> _Task_:
Lines of the data that contain the word "hydrophobic" are the ones to copy.

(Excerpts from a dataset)
>>>>>
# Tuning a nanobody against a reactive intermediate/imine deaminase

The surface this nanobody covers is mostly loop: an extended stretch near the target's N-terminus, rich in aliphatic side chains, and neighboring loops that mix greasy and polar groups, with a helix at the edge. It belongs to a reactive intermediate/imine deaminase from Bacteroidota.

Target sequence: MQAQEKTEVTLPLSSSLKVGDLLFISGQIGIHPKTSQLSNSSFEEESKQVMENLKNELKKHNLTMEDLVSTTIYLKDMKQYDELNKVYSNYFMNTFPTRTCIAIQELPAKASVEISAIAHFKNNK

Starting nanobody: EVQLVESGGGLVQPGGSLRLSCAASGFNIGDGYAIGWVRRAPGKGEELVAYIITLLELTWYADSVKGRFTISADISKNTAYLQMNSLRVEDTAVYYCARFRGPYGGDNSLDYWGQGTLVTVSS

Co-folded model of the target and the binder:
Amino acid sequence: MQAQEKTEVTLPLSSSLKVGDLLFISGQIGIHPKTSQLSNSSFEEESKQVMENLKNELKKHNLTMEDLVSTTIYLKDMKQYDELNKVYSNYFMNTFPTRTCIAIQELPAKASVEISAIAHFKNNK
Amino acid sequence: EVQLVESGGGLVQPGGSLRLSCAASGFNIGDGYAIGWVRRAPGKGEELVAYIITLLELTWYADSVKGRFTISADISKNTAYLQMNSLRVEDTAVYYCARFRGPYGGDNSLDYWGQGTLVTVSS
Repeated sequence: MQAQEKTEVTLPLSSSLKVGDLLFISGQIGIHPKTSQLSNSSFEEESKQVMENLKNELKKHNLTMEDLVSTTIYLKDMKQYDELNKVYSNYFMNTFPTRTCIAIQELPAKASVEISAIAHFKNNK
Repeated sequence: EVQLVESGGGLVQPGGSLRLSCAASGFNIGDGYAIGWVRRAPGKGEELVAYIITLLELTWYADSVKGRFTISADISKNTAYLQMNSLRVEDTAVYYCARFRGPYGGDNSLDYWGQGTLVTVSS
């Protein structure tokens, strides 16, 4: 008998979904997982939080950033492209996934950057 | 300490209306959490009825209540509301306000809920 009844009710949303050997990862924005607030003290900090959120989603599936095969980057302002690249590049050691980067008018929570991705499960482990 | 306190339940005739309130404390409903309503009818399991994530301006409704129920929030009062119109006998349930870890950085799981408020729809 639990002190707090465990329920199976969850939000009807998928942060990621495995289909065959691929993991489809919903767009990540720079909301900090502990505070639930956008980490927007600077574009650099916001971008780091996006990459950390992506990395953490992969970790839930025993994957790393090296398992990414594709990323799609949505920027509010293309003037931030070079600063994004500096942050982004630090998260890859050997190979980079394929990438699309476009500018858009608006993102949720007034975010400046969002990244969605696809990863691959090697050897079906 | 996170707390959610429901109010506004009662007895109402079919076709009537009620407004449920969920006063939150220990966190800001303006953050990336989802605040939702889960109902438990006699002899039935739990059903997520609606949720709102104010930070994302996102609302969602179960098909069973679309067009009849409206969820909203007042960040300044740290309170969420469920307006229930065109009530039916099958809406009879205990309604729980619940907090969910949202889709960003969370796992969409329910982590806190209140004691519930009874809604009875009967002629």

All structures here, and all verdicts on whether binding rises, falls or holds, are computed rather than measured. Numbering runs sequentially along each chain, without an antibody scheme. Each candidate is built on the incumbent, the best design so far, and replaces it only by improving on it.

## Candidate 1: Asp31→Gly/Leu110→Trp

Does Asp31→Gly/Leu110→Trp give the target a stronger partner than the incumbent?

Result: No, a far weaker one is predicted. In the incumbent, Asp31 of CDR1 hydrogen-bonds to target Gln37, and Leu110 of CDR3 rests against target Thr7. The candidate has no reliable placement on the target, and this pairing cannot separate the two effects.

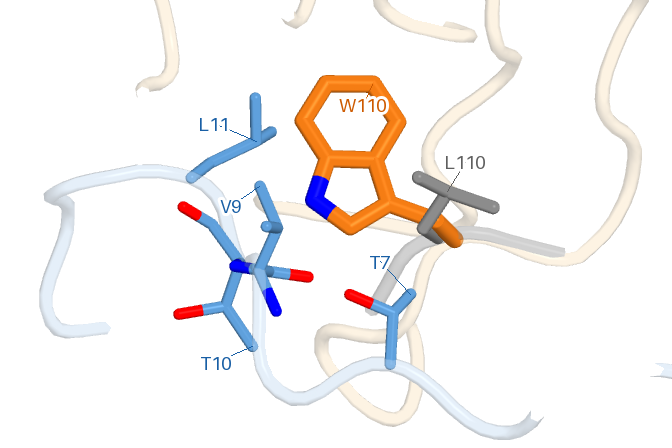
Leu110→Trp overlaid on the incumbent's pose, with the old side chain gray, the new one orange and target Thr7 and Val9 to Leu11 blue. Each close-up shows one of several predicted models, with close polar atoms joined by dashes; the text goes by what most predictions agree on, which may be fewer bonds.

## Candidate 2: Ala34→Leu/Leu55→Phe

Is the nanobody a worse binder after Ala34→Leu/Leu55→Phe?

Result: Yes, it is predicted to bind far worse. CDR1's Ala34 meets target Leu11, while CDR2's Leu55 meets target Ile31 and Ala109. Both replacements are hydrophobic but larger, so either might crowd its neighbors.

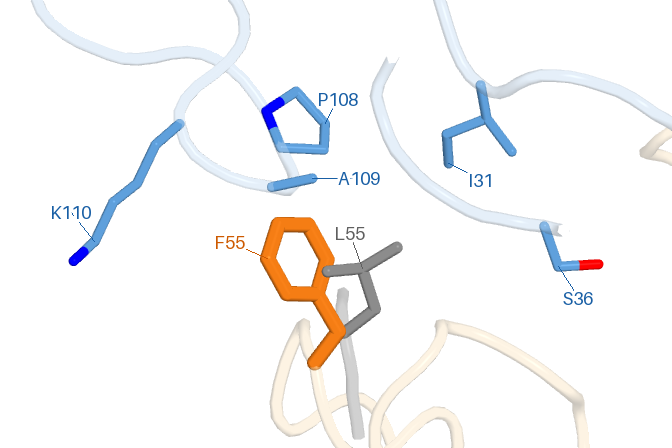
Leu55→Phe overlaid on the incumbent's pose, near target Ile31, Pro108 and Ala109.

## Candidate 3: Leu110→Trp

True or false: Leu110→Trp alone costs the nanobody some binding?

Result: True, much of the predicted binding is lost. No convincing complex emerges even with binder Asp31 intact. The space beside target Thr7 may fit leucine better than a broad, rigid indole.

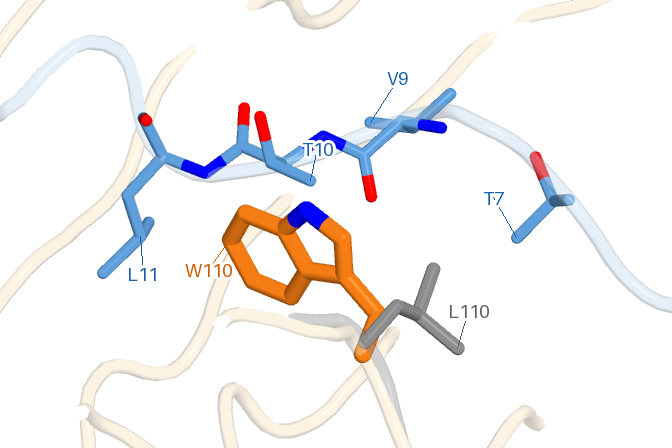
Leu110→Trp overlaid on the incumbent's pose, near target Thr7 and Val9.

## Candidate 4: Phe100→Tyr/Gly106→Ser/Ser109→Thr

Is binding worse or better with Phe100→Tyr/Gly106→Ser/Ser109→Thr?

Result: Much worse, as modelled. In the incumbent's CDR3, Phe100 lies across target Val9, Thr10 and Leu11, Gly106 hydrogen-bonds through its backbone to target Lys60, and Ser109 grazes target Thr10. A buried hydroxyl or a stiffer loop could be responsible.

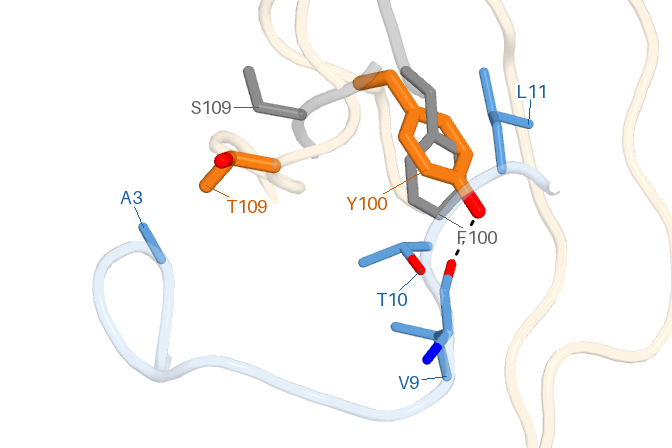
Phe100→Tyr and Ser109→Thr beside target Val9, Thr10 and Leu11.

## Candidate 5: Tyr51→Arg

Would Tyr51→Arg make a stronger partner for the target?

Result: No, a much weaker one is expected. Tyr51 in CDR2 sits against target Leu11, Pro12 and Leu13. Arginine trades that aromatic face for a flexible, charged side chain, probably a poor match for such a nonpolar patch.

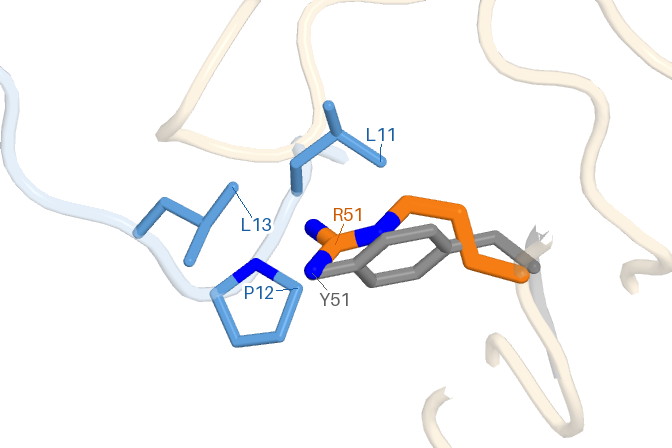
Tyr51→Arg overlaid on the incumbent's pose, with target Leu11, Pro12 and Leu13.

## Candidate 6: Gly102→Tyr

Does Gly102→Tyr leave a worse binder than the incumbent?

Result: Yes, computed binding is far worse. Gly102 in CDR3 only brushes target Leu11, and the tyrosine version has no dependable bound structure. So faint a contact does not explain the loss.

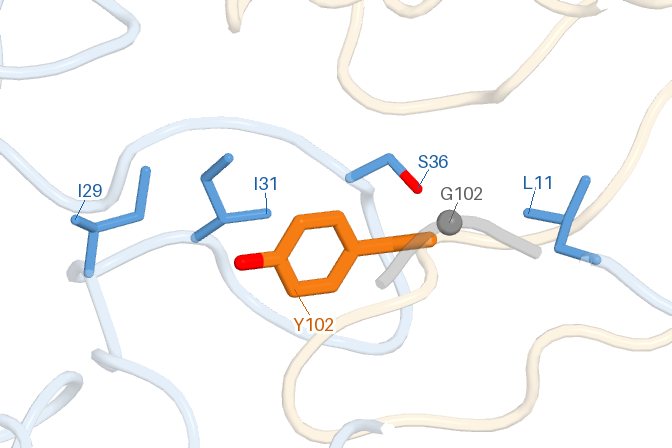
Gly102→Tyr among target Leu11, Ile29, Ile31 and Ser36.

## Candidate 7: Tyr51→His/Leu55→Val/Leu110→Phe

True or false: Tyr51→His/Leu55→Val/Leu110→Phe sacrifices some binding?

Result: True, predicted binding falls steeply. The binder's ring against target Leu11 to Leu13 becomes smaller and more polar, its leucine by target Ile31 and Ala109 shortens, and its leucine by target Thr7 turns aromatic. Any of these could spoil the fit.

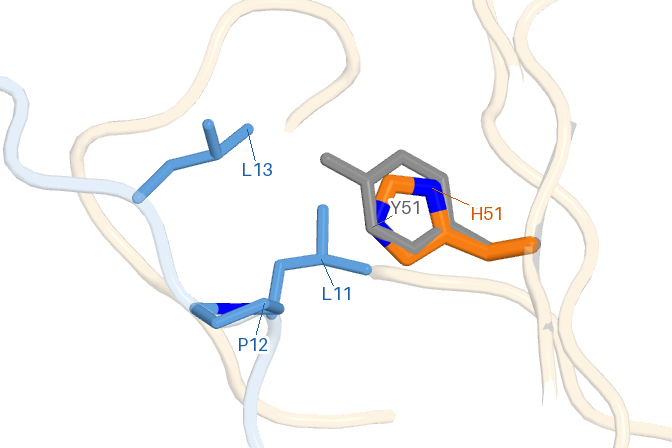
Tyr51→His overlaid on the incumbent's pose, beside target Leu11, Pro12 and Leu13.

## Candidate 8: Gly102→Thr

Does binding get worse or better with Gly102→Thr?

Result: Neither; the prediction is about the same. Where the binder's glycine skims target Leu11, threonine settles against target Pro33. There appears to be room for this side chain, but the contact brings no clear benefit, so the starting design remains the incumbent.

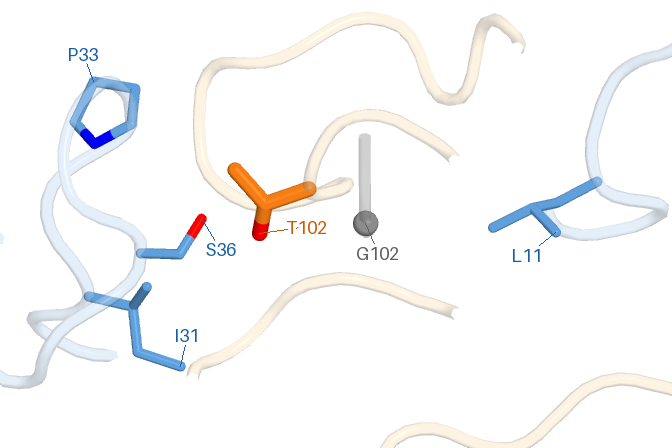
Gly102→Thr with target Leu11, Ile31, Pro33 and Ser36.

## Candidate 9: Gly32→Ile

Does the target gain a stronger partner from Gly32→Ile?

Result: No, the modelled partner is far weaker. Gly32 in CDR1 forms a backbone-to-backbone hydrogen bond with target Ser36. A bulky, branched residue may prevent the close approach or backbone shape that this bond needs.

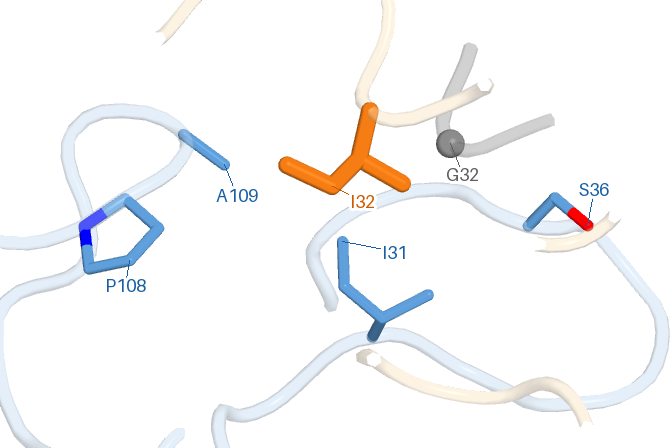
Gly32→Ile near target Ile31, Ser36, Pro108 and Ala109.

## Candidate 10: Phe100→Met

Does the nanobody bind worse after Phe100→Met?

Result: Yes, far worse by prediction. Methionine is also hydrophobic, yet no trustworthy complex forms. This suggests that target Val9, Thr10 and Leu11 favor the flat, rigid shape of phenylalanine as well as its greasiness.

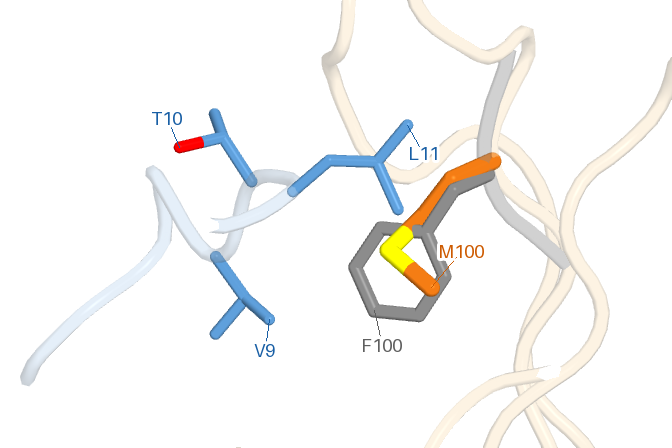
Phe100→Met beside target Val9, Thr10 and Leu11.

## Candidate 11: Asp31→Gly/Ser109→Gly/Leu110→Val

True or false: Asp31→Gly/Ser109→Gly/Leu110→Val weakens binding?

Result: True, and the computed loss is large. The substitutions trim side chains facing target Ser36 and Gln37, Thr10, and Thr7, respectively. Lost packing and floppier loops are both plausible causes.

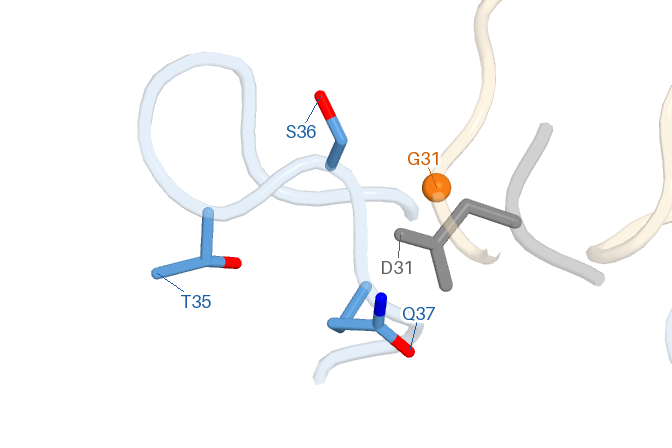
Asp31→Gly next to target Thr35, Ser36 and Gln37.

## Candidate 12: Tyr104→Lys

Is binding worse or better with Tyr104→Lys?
<<<<<
> _Solved problem_:
Result: Yes, it is predicted to bind far worse. CDR1's Ala34 meets target Leu11, while CDR2's Leu55 meets target Ile31 and Ala109. Both replacements are hydrophobic but larger, so either might crowd its neighbors.
Result: Yes, far worse by prediction. Methionine is also hydrophobic, yet no trustworthy complex forms. This suggests that target Val9, Thr10 and Leu11 favor the flat, rigid shape of phenylalanine as well as its greasiness.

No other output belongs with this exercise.